Movie OTT tracks real-time streaming availability across Indian platforms including Netflix, Prime Video, JioCinema, SonyLIV, and Hotstar. It currently lists The Hunting Party for Indian Netflix subscribers. If you already have Netflix, you can start Season 1 tonight.
Season 2 availability on Netflix India may follow later, depending on licensing windows. It's always worth checking Movie OTT's where-to-watch tracker for the most current information, as these windows can shift. The show's procedural format, with its sharp episodes and overarching serialized spine, travels incredibly well across markets. Indian audiences who enjoy series like Special Ops, Delhi Crime, or even The Family Man will connect with its high-stakes, morally complicated premise.
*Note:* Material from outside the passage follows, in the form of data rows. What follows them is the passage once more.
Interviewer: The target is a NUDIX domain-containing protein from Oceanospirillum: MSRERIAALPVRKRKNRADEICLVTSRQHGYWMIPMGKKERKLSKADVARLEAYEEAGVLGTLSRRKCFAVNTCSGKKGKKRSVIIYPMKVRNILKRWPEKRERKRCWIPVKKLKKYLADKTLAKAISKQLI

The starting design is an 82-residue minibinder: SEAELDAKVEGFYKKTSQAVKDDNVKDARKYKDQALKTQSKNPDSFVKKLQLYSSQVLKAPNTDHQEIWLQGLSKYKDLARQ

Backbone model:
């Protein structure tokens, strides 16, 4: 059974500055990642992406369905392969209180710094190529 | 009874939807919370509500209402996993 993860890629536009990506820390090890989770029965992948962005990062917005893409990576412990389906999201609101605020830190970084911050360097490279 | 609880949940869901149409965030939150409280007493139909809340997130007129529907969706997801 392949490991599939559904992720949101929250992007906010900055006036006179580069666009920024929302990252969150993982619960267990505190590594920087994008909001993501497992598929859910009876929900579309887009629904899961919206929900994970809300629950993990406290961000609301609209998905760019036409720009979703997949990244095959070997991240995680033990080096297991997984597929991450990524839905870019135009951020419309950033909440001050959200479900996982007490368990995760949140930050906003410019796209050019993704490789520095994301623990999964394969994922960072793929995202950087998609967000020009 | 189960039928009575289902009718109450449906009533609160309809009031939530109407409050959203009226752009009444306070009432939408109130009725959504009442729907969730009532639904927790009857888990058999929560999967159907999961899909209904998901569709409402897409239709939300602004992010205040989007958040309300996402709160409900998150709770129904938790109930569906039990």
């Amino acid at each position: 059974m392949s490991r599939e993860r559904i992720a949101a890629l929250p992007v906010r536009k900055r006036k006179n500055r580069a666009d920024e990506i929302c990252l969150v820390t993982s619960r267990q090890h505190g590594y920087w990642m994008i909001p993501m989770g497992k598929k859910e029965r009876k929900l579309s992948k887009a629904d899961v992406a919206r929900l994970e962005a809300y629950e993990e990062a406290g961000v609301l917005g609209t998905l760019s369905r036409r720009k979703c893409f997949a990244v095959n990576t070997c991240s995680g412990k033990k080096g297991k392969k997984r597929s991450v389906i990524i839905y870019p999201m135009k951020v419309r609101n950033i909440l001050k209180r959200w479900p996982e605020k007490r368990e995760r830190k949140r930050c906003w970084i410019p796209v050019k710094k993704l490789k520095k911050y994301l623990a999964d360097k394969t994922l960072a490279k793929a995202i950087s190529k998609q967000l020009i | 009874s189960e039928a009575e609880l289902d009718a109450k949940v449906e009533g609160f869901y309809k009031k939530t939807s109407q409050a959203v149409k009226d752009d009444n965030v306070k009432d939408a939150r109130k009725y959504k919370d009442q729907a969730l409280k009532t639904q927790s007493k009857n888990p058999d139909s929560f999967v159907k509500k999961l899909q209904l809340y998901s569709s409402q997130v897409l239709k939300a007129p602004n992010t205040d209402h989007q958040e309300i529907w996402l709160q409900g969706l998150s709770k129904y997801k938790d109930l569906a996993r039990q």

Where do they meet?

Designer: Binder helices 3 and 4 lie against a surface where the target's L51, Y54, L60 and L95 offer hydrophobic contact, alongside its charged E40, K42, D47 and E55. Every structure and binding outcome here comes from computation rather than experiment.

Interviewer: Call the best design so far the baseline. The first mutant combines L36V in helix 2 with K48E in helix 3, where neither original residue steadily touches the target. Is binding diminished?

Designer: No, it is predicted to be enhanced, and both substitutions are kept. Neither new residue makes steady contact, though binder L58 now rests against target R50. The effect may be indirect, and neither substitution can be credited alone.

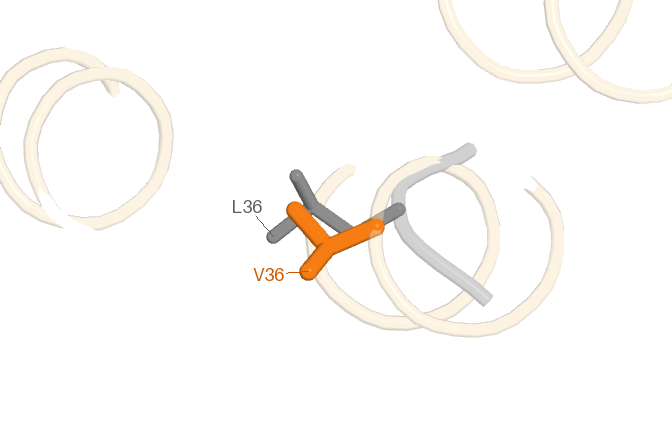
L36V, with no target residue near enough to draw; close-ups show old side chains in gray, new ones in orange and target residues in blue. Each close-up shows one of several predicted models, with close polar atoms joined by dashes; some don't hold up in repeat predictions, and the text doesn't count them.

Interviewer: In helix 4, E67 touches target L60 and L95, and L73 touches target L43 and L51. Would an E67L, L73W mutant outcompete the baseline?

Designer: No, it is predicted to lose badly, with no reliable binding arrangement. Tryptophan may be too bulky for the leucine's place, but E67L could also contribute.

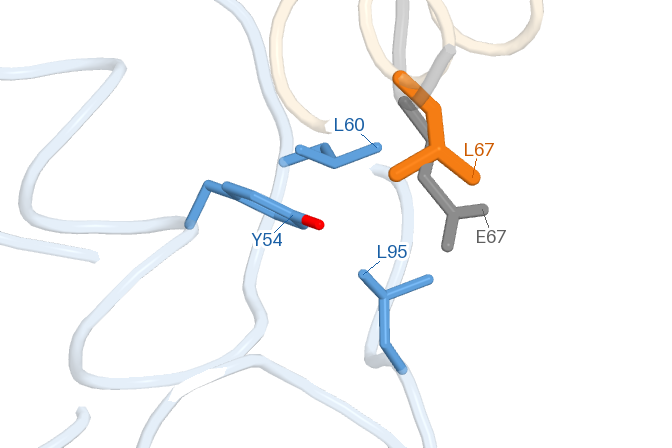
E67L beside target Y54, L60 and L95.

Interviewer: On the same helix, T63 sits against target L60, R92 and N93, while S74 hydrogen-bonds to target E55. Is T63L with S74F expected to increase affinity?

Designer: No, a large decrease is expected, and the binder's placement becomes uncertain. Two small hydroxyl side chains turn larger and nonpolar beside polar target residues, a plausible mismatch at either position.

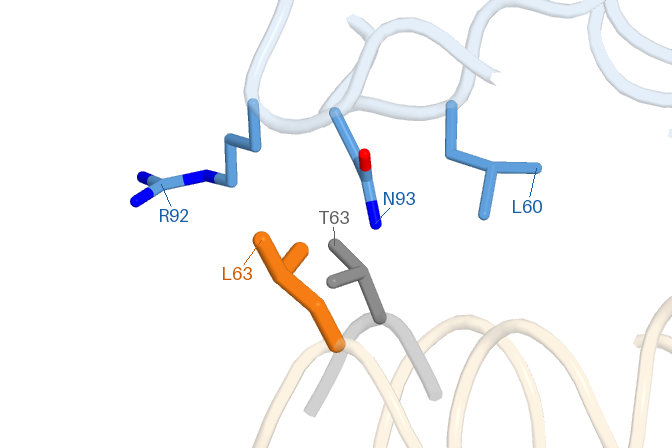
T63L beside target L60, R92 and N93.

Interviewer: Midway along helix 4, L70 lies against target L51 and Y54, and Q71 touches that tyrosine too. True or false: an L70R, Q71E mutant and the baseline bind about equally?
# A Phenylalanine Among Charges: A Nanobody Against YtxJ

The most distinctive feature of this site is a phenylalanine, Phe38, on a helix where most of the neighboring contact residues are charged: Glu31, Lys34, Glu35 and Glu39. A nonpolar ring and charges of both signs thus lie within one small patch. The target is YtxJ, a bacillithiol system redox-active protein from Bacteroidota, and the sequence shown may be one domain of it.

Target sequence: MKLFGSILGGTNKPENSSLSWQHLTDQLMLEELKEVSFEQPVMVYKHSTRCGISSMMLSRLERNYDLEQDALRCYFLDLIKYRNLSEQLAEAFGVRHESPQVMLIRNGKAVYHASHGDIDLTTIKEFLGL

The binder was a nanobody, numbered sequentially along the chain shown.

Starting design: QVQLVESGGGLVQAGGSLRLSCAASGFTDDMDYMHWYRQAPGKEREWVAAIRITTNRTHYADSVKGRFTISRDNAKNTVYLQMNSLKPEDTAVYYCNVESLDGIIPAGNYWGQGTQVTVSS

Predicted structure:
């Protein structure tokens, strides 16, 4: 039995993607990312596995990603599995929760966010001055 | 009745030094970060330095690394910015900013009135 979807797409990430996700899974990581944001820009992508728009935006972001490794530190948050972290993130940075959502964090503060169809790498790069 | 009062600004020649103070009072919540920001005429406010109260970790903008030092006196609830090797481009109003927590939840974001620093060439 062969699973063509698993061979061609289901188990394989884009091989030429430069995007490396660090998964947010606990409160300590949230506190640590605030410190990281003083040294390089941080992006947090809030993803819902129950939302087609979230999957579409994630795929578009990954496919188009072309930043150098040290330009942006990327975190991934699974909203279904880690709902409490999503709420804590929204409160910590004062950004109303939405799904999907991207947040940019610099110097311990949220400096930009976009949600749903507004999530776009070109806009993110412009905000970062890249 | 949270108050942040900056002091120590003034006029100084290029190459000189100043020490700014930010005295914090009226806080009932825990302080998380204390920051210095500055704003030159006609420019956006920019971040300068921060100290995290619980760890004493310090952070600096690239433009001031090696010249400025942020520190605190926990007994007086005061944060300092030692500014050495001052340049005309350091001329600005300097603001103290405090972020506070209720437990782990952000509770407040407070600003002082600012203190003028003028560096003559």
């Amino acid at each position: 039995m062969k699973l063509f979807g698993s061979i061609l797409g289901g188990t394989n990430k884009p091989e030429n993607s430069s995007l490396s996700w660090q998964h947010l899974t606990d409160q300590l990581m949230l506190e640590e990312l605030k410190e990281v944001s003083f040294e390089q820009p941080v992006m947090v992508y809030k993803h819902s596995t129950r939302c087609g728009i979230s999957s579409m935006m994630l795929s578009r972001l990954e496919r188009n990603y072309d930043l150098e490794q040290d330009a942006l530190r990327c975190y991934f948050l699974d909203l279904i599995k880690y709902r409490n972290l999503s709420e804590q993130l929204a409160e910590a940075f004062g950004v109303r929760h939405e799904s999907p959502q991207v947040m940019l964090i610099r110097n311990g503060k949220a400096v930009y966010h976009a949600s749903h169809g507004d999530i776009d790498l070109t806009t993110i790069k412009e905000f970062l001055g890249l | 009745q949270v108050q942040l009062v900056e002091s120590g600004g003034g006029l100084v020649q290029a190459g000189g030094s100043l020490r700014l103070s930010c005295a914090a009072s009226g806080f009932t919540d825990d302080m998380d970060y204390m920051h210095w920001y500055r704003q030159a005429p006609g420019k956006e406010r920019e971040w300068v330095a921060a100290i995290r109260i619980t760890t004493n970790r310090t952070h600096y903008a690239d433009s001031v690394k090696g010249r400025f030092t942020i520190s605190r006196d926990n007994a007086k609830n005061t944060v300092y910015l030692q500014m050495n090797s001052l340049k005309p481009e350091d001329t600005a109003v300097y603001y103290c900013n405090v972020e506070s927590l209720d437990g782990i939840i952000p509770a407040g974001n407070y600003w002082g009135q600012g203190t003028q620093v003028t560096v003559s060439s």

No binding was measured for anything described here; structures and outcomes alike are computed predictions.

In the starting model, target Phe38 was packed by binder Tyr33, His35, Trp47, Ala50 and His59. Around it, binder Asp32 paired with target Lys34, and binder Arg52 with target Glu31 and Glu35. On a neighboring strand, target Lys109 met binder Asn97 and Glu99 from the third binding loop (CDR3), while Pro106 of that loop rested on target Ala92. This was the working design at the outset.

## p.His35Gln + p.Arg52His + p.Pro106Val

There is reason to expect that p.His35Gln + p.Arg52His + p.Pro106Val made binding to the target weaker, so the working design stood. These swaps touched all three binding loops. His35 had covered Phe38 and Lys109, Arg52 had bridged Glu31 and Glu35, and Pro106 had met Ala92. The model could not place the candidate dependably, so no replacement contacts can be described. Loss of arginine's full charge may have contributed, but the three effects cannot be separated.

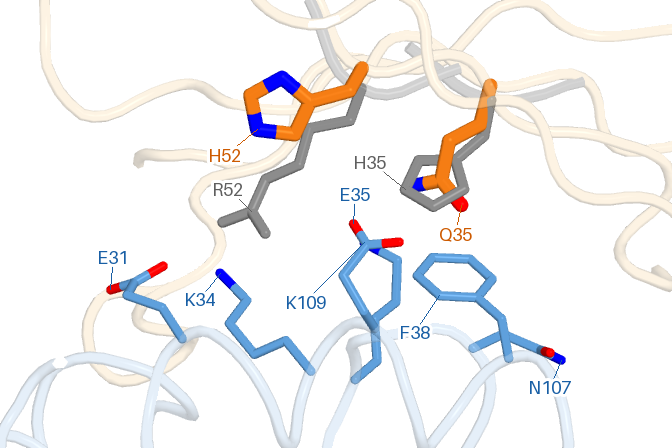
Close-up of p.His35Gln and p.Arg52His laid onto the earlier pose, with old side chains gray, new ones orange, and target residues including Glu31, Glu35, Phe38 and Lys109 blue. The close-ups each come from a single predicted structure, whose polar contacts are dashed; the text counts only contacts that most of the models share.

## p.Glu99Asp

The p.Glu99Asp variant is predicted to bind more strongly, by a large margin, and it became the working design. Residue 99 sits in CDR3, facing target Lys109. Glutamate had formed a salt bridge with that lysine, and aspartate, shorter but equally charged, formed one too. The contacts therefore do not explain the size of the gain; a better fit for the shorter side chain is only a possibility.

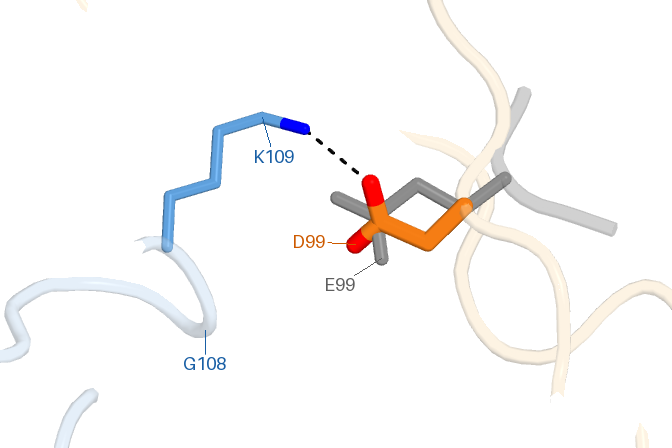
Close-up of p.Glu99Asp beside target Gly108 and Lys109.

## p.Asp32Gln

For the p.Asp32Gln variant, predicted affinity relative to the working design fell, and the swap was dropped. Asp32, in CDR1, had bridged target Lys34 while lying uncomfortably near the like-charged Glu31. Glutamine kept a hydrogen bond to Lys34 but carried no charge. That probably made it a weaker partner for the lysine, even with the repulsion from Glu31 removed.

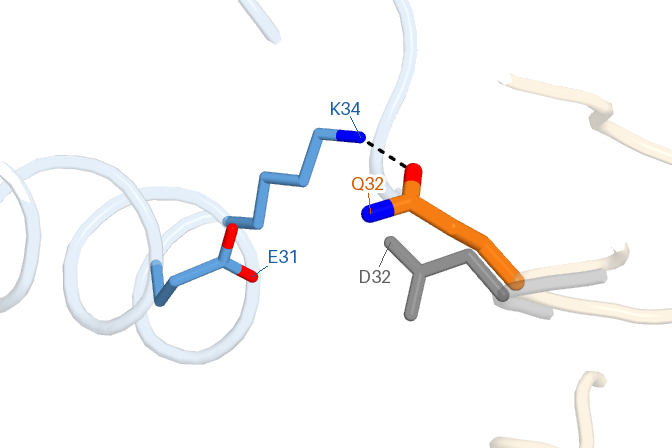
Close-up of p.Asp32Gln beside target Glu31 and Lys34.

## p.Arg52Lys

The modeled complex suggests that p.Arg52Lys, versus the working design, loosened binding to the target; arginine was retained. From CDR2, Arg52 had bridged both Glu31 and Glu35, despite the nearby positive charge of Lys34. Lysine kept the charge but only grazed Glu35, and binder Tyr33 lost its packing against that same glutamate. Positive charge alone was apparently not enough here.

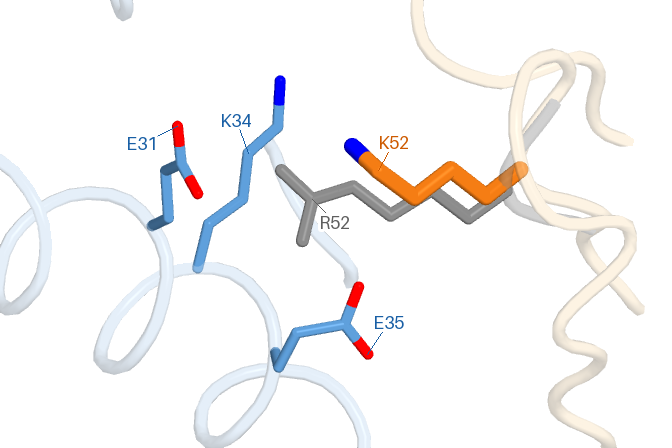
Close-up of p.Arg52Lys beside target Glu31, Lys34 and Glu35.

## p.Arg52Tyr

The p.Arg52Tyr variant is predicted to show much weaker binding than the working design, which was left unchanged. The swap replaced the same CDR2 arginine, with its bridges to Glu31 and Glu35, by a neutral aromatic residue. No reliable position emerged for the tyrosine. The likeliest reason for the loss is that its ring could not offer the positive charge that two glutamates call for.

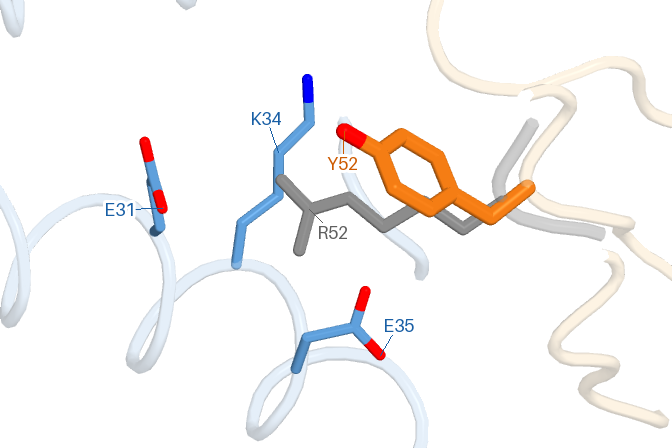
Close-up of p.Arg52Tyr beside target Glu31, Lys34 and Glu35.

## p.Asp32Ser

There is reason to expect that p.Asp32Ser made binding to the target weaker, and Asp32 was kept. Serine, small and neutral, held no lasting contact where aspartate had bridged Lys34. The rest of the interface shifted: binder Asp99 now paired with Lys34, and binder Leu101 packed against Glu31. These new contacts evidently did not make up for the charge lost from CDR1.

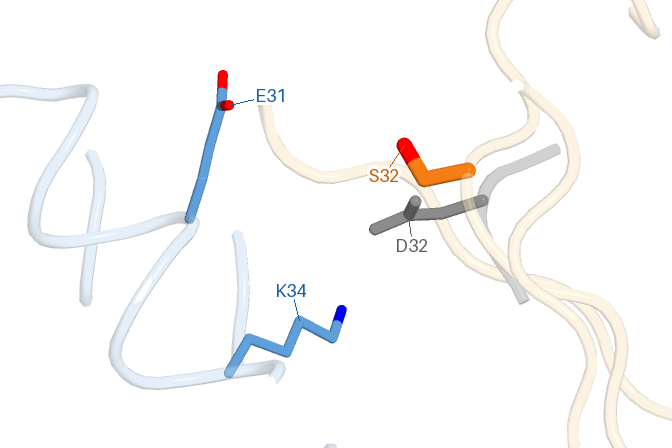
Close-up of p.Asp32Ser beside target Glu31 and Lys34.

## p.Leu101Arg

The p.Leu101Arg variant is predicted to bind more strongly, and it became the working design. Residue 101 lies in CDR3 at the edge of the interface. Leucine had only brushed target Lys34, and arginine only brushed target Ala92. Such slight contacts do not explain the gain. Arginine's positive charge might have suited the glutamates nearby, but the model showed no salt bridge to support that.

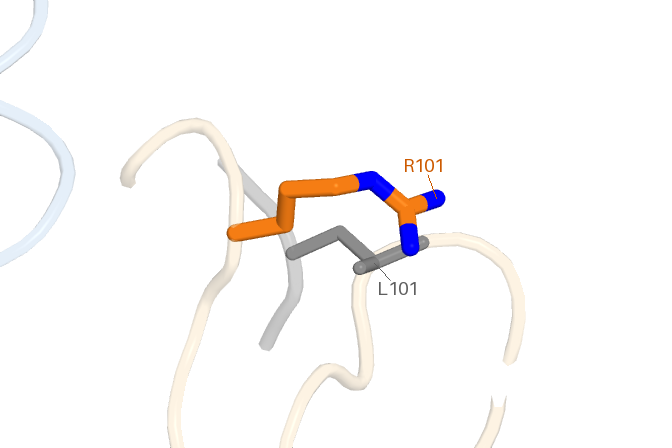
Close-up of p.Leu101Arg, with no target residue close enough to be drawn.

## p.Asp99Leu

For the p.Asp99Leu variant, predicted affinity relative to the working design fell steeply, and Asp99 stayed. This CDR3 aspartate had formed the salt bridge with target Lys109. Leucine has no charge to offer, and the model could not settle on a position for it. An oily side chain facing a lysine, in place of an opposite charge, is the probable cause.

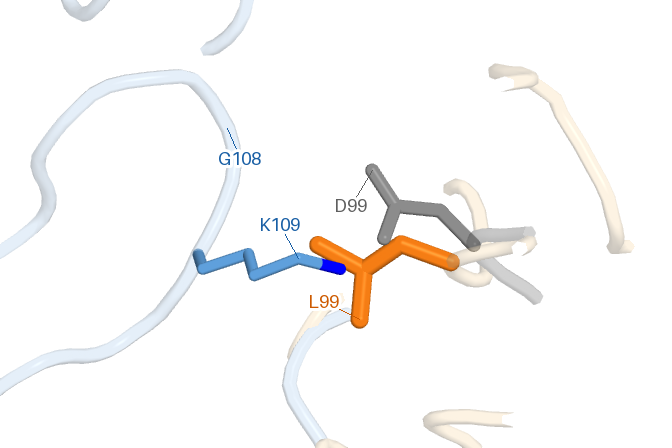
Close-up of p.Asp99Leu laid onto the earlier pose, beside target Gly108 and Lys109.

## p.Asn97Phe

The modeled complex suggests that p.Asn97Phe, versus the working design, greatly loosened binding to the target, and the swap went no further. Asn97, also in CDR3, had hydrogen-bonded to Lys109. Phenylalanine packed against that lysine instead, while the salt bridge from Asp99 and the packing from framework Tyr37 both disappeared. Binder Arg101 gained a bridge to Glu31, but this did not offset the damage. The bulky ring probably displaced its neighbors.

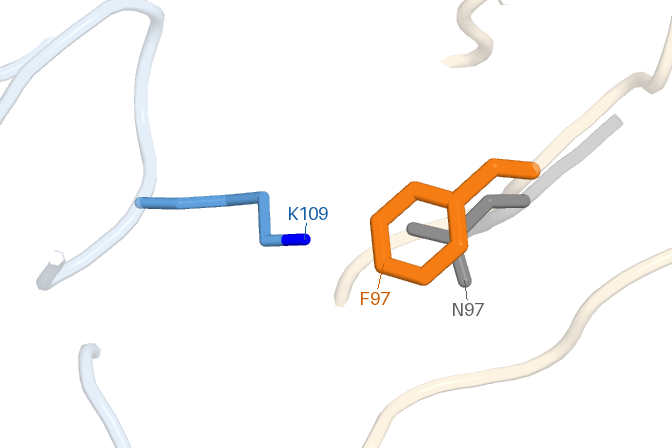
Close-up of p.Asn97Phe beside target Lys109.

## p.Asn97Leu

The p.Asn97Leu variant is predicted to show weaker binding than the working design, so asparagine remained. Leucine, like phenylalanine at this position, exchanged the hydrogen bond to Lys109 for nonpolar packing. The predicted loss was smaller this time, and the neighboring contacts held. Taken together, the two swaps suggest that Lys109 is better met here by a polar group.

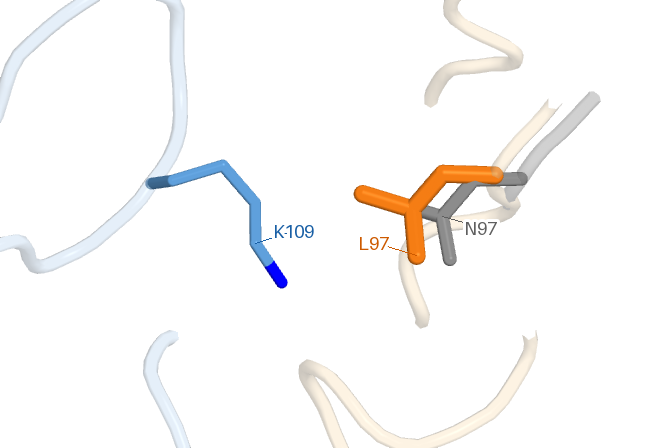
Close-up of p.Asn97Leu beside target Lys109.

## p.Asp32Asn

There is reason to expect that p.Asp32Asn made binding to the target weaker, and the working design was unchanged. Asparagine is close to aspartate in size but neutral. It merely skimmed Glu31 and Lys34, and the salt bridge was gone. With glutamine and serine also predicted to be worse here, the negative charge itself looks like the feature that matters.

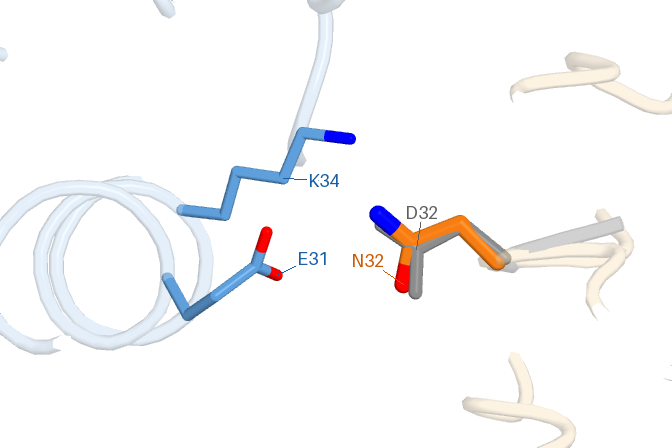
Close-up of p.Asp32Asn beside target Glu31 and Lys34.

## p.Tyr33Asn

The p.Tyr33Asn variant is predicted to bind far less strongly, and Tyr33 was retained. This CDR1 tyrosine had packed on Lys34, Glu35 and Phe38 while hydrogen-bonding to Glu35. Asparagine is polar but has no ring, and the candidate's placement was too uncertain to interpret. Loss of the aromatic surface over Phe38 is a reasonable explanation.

No Hindi or regional language dub has been officially confirmed for The Hunting Party as of this writing — but given Netflix's investment in Indian-market localization, a dub isn't out of the question if viewership numbers justify it.
Watch the official trailer:
The Clock Is Ticking: What Happens Next for Season 3
The deadline is real. Cast options on The Hunting Party are believed to expire at the end of June 2026. This means NBC and NBCUniversal have roughly six weeks from the May 11 upfront announcement to make a definitive call. After that, the ensemble could move on to other projects, making a third season logistically much harder to mount, regardless of platform.
The most likely scenario, reading between the lines: a Peacock-exclusive Season 3. It mirrors the path blazed by Law & Order: Organized Crime, which migrated from NBC to Peacock after four broadcast seasons. The Netflix licensing revenue provides a financial cushion; the Peacock halo effect provides the audience data. And freeing up the Thursday 10 p.m. slot gives NBC room to experiment without sacrificing a show that still has genuine momentum in streaming.
Should you watch it? Absolutely. Especially if you're already a Netflix subscriber in India or the US. It's a tight, well-cast geopolitical procedural that earns its complex mythology. Start Season 1. You won't need much convincing by episode two.